> _YOUR OBJECTIVE_
Here is a block of records. Copy every line in it that includes "binding".

Collected data

┌──

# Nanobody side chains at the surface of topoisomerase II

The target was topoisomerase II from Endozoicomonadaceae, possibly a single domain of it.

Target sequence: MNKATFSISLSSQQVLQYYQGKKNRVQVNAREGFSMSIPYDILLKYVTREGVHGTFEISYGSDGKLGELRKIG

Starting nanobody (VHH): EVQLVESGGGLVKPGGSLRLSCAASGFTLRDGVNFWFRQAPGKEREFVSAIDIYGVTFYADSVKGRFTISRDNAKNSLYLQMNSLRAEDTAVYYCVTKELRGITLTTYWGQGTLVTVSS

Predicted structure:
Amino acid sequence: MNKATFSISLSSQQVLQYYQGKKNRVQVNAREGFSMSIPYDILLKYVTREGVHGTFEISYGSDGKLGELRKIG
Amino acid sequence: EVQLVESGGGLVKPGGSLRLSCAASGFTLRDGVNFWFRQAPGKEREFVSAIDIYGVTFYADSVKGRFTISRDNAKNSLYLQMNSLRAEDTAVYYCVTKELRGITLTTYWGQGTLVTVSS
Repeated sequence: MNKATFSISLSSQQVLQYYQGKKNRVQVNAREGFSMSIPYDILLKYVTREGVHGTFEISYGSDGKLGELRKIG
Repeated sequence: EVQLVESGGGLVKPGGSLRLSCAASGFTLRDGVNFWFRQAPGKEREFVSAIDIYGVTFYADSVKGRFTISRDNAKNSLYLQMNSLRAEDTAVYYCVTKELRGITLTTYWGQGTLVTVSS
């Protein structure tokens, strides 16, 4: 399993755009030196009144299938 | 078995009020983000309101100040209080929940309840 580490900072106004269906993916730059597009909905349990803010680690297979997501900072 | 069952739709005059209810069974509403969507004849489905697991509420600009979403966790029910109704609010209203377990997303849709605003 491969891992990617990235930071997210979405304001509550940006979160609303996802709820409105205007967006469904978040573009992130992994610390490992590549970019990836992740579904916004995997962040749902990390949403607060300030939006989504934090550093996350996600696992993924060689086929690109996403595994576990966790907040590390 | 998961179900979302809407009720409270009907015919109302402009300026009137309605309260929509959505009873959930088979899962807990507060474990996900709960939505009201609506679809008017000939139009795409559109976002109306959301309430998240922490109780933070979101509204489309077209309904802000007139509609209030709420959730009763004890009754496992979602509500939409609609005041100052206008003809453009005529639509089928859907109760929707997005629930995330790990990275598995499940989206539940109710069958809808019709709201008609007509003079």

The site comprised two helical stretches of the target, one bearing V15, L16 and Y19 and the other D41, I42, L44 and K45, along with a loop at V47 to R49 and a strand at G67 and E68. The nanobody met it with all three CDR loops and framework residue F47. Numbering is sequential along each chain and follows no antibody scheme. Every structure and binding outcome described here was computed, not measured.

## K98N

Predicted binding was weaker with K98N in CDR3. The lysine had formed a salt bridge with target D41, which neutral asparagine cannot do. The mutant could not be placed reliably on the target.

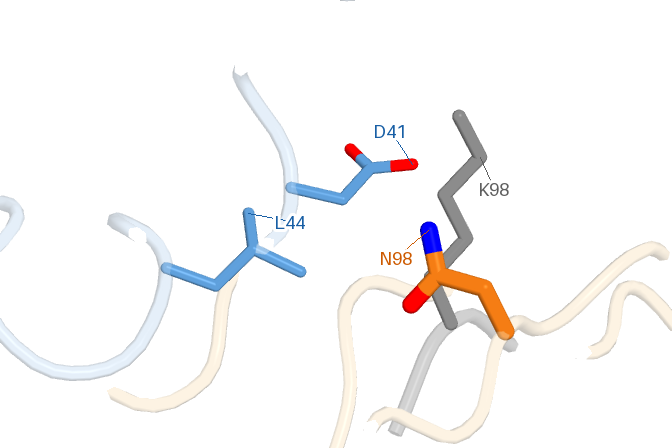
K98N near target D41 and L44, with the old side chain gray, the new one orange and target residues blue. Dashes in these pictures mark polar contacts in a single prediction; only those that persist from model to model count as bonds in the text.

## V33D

└──

> _EXERCISE SOLUTION_
The site comprised two helical stretches of the target, one bearing V15, L16 and Y19 and the other D41, I42, L44 and K45, along with a loop at V47 to R49 and a strand at G67 and E68. The nanobody met it with all three CDR loops and framework residue F47. Numbering is sequential along each chain and follows no antibody scheme. Every structure and binding outcome described here was computed, not measured.
Predicted binding was weaker with K98N in CDR3. The lysine had formed a salt bridge with target D41, which neutral asparagine cannot do. The mutant could not be placed reliably on the target.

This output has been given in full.